Research is a realm of total pleasure –seeking out material deliciousness in the everyday.  I would normally make research trips like pilgrimages to places of particular material interest, each place provides a palette and resultant installation, I’ve previously devoured and spat out Torremolinos, Hong Kong, Borth in North Wales, the old Minera Mine site in Wrecsam, a casino in Reno to name a few. 

I was supposed to go to Dubai and Abu Dhabi in March and was super excited about this majorly constructed reality I was about to grab up as a palette to work from and with.  But that was quickly off the cards of course, and any sort of immersion in ‘other’ places and spaces is not so easy even now, months later.

So instead I’m turning to old photographs from my late Mam’s cardboard box archives, and leafing through the plethora of interiors books, DIY magazines and the Reader’s Digest guides to natural wonders I have been collecting up for the last ten years from car boot sales and second hand shops.  To be honest, the ‘new normal’ is making so many things alien that that in itself is interesting too – the idea that we used to all get into cloth cubicles and sweat all over jumpers in the local Zara is off the wall, but I’m still ruminating on all that.

  • What impression do you want your work to make on audiences?
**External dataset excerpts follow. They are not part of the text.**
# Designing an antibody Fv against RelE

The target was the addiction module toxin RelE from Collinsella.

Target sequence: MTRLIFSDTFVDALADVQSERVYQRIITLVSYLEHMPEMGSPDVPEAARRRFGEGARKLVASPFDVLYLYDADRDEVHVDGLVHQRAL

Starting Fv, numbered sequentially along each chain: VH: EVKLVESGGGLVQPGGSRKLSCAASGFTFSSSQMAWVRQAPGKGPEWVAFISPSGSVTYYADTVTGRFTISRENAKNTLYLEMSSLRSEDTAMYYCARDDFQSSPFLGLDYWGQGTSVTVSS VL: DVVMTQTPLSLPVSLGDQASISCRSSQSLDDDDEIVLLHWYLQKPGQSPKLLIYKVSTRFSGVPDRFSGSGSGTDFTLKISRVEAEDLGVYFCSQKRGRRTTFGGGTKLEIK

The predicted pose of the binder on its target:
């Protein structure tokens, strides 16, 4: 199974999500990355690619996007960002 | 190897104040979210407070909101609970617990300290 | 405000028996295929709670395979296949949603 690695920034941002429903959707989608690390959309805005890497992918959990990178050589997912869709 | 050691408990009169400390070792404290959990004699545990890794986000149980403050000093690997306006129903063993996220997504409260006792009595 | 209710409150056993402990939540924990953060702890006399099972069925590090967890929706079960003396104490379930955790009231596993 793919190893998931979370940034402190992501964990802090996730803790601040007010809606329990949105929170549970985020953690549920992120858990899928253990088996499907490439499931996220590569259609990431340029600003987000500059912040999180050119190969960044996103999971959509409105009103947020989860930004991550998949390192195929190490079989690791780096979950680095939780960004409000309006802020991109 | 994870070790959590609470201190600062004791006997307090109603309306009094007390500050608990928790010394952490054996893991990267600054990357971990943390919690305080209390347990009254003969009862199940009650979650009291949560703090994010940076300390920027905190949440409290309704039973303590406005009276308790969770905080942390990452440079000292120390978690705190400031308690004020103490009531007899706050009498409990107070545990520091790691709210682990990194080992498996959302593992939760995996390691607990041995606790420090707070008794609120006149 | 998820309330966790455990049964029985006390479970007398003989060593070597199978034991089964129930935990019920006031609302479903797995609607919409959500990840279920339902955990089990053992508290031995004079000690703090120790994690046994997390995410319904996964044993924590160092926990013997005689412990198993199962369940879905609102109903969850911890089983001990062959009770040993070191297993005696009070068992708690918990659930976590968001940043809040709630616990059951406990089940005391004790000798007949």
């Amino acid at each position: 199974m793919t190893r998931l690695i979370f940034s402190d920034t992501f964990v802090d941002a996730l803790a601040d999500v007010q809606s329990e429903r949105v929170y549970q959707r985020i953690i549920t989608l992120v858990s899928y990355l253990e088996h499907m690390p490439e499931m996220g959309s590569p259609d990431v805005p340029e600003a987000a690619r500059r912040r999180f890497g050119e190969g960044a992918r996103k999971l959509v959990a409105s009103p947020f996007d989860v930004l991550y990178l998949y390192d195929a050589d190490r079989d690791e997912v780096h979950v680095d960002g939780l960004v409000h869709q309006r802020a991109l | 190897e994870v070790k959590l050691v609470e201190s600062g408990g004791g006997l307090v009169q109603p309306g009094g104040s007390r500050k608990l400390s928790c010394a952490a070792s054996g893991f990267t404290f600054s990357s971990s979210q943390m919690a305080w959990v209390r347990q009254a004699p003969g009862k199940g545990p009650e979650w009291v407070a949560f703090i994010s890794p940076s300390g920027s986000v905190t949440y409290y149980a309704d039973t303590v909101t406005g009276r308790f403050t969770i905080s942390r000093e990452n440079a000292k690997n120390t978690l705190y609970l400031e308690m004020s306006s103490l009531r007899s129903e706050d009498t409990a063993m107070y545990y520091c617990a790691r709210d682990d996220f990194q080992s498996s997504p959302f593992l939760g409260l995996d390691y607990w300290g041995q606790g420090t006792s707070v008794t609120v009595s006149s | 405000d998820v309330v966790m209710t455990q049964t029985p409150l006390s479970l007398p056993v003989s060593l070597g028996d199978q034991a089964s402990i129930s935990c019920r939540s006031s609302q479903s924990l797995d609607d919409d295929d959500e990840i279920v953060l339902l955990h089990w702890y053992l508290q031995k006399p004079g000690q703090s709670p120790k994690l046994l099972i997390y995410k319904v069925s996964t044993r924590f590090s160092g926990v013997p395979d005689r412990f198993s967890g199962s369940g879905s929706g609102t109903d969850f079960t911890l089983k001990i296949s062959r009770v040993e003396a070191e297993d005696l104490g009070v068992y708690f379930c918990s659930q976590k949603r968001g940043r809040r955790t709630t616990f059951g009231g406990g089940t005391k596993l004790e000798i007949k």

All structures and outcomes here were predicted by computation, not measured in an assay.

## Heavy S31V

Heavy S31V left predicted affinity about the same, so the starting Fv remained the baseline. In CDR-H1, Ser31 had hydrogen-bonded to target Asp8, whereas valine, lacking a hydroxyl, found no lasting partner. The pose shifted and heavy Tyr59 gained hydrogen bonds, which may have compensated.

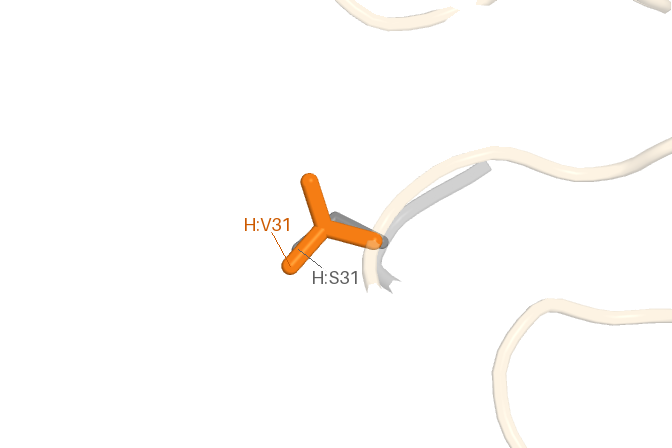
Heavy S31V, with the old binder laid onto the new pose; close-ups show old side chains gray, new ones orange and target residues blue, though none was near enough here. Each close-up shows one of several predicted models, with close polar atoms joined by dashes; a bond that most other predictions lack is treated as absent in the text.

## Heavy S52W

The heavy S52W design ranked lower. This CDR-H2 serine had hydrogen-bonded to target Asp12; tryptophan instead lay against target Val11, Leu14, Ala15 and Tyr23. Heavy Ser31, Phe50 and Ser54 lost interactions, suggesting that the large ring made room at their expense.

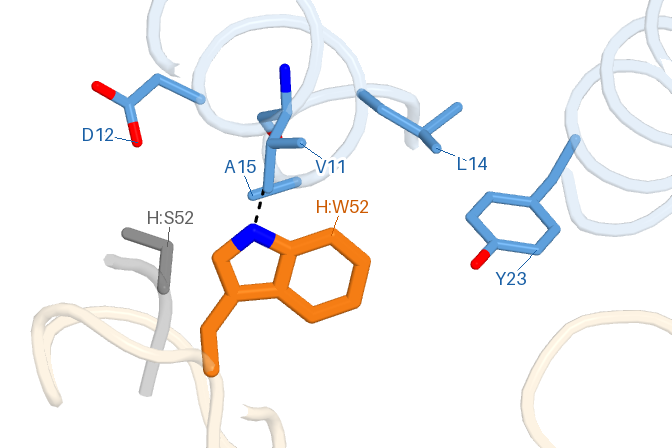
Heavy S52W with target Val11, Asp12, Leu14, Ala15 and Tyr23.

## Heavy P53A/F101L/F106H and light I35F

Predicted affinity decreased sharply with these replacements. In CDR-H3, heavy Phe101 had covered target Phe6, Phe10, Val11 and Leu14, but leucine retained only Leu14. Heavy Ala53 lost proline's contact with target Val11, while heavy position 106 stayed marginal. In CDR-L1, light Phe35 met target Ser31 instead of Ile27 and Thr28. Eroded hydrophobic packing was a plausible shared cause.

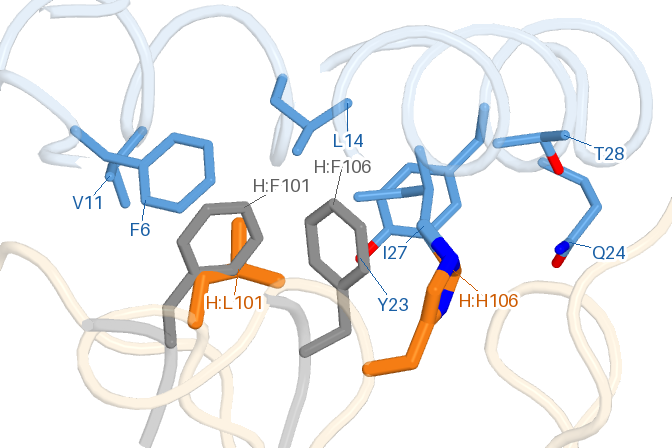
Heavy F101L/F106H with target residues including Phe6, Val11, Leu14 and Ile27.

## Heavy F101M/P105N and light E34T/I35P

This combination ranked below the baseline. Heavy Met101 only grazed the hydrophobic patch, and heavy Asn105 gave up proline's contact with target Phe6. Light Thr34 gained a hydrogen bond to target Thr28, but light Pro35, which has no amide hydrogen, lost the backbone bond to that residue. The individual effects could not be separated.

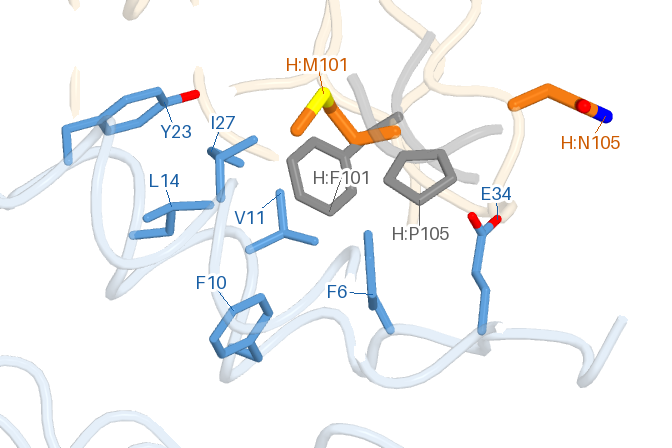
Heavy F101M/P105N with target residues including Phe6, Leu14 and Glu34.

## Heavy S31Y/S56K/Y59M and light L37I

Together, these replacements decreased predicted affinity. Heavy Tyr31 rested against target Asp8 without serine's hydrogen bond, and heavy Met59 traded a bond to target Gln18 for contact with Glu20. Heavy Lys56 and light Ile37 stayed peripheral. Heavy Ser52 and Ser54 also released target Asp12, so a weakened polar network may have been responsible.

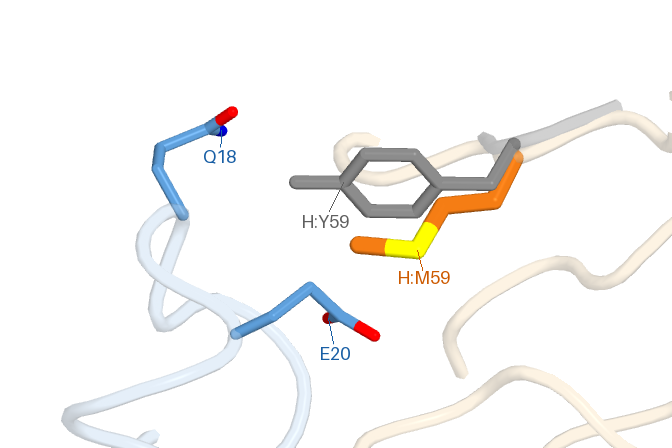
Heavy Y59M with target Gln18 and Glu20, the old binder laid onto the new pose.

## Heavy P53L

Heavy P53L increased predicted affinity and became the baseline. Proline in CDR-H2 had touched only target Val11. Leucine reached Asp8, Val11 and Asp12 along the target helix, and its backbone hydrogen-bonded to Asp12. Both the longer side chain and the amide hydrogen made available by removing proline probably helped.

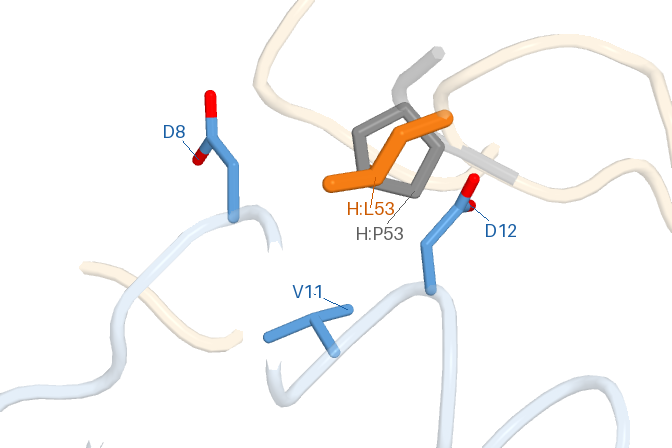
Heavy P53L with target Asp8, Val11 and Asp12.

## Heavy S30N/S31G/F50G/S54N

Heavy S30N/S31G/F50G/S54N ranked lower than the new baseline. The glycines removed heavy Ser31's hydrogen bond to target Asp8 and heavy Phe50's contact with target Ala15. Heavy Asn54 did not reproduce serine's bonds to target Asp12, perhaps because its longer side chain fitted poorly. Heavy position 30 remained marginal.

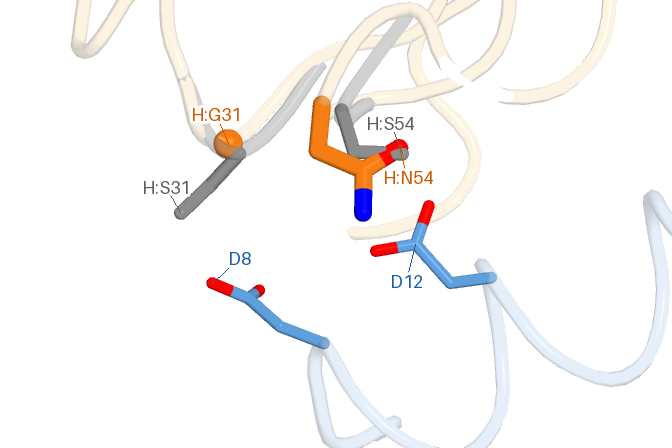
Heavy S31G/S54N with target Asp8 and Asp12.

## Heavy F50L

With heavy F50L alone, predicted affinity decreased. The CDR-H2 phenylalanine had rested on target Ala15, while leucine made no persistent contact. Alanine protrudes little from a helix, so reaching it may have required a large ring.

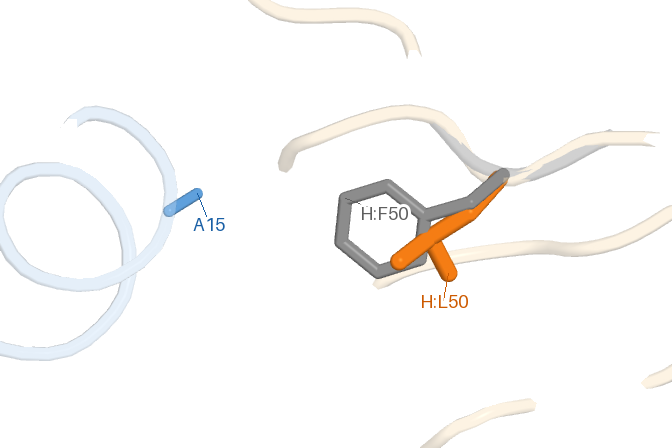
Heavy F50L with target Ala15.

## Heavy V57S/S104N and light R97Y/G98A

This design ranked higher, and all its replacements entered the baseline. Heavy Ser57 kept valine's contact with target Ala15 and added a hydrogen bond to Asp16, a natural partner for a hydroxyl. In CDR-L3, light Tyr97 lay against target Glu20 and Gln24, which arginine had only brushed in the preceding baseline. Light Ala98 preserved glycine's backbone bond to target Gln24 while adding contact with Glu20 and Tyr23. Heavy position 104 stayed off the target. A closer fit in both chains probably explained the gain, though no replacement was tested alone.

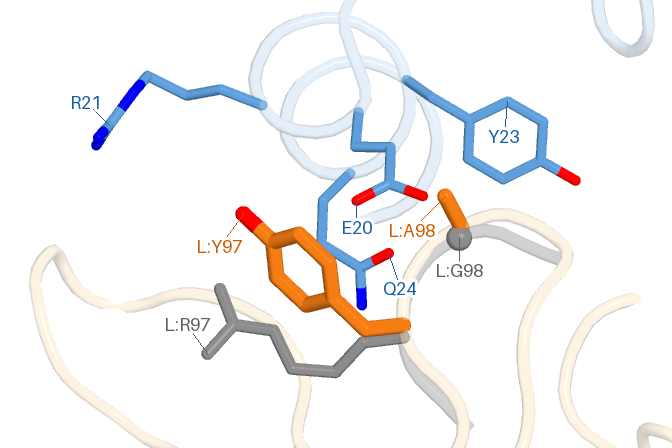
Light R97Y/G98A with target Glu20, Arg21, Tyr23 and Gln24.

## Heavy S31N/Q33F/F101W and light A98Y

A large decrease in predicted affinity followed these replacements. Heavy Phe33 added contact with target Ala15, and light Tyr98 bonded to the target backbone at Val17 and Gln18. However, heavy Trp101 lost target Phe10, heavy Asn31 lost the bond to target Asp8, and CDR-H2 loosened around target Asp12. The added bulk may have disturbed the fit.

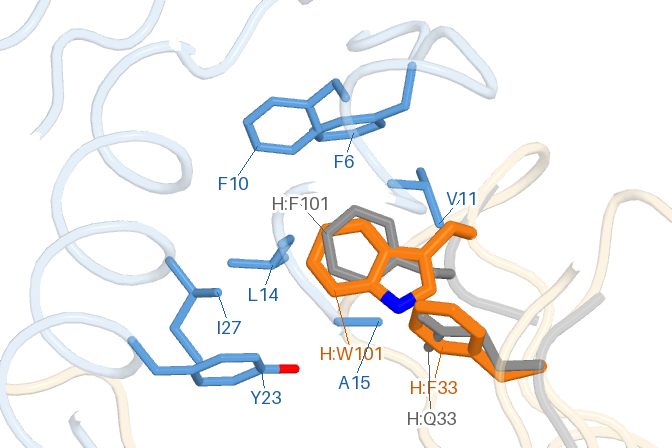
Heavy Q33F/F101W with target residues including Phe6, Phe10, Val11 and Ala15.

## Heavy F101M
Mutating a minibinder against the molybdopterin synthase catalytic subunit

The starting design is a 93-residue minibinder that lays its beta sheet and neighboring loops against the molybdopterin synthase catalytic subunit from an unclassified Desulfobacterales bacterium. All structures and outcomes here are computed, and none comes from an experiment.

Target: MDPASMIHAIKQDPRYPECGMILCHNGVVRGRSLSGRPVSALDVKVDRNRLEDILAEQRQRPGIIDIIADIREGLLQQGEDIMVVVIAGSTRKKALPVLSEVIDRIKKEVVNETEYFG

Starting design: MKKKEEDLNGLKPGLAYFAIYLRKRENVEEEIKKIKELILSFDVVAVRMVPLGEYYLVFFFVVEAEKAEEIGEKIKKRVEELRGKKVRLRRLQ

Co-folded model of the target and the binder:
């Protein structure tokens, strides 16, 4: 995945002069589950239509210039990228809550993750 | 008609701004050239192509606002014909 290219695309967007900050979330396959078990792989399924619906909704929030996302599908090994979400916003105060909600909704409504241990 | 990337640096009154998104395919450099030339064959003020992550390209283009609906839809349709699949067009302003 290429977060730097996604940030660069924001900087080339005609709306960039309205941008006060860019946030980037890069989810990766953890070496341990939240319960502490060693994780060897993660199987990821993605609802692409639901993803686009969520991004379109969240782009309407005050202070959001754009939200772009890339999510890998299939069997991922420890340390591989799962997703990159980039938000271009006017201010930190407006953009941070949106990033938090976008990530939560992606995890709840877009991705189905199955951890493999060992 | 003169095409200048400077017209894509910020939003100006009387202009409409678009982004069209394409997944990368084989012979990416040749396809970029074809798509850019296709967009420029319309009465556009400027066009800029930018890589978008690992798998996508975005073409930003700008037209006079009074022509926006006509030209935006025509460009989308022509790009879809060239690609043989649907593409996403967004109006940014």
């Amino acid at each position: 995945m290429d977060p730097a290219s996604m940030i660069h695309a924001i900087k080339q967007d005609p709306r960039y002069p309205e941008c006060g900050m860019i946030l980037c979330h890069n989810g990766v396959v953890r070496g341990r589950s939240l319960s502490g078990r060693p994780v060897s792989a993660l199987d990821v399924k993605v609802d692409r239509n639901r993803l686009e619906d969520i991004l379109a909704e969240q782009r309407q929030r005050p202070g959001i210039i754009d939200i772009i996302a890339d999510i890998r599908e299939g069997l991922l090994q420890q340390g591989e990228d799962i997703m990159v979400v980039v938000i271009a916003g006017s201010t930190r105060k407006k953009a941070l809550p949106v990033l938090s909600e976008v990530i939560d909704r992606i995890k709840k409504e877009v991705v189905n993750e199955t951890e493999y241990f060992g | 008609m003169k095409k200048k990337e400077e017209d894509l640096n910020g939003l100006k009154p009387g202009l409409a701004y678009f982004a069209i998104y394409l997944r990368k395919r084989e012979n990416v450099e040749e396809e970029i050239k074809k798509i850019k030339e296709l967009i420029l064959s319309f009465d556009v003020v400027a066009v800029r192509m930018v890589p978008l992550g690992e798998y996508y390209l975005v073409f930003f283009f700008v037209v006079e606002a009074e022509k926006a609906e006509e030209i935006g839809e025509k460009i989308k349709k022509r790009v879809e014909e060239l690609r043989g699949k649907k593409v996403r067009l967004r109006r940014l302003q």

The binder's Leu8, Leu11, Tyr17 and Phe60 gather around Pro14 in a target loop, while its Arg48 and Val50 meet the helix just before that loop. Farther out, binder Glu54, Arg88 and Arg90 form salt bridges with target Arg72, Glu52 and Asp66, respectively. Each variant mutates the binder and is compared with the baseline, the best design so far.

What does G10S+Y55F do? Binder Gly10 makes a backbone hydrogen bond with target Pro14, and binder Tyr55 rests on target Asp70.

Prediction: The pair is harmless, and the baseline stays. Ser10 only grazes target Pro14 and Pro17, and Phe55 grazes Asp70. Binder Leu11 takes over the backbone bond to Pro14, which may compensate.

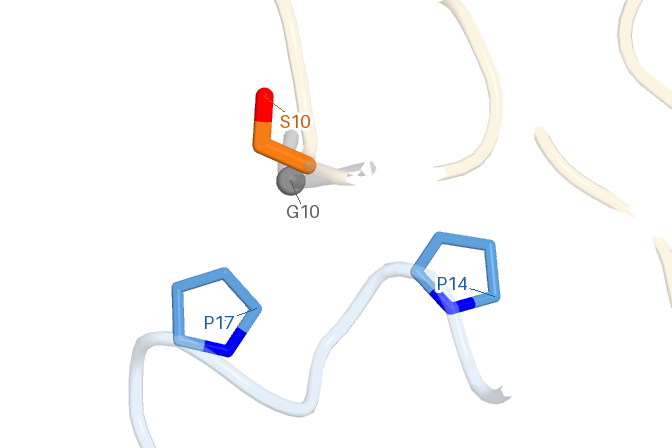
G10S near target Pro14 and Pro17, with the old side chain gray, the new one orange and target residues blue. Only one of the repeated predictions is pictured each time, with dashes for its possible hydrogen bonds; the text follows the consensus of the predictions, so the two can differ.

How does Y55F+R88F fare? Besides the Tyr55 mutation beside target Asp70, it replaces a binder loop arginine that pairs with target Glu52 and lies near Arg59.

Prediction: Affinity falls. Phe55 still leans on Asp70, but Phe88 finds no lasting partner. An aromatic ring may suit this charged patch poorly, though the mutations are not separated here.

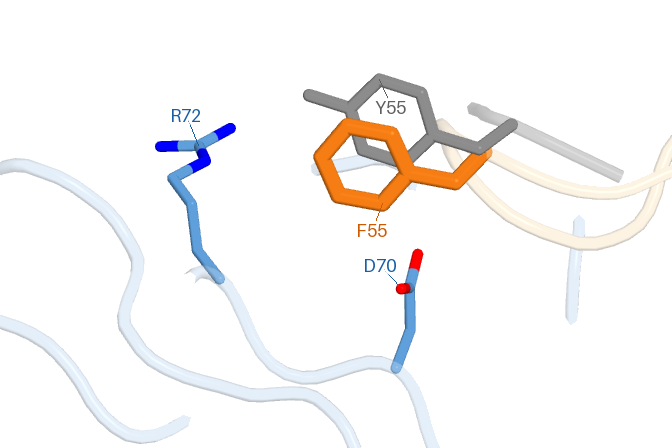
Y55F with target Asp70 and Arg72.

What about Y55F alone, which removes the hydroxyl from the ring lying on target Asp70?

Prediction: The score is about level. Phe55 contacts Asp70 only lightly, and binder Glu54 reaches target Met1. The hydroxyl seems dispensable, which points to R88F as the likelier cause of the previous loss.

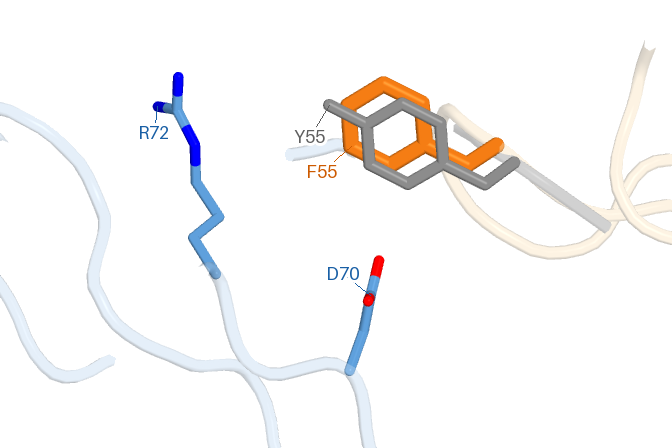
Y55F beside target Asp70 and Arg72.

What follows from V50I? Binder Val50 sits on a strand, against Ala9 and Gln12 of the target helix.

The power of visual connections is mad. I like the idea that the works give space for reminiscing, allowing audiences to make their own connections whilst rooting them in a new material reality.

Textures, colours, recognisable forms all colliding to make these uncanny remakes that are essential spaces for us to reflect on their materiality, to draw our own conclusions and to reflect on the excess of materials we take for granted and rationalise in our built environments and have stopped seeing.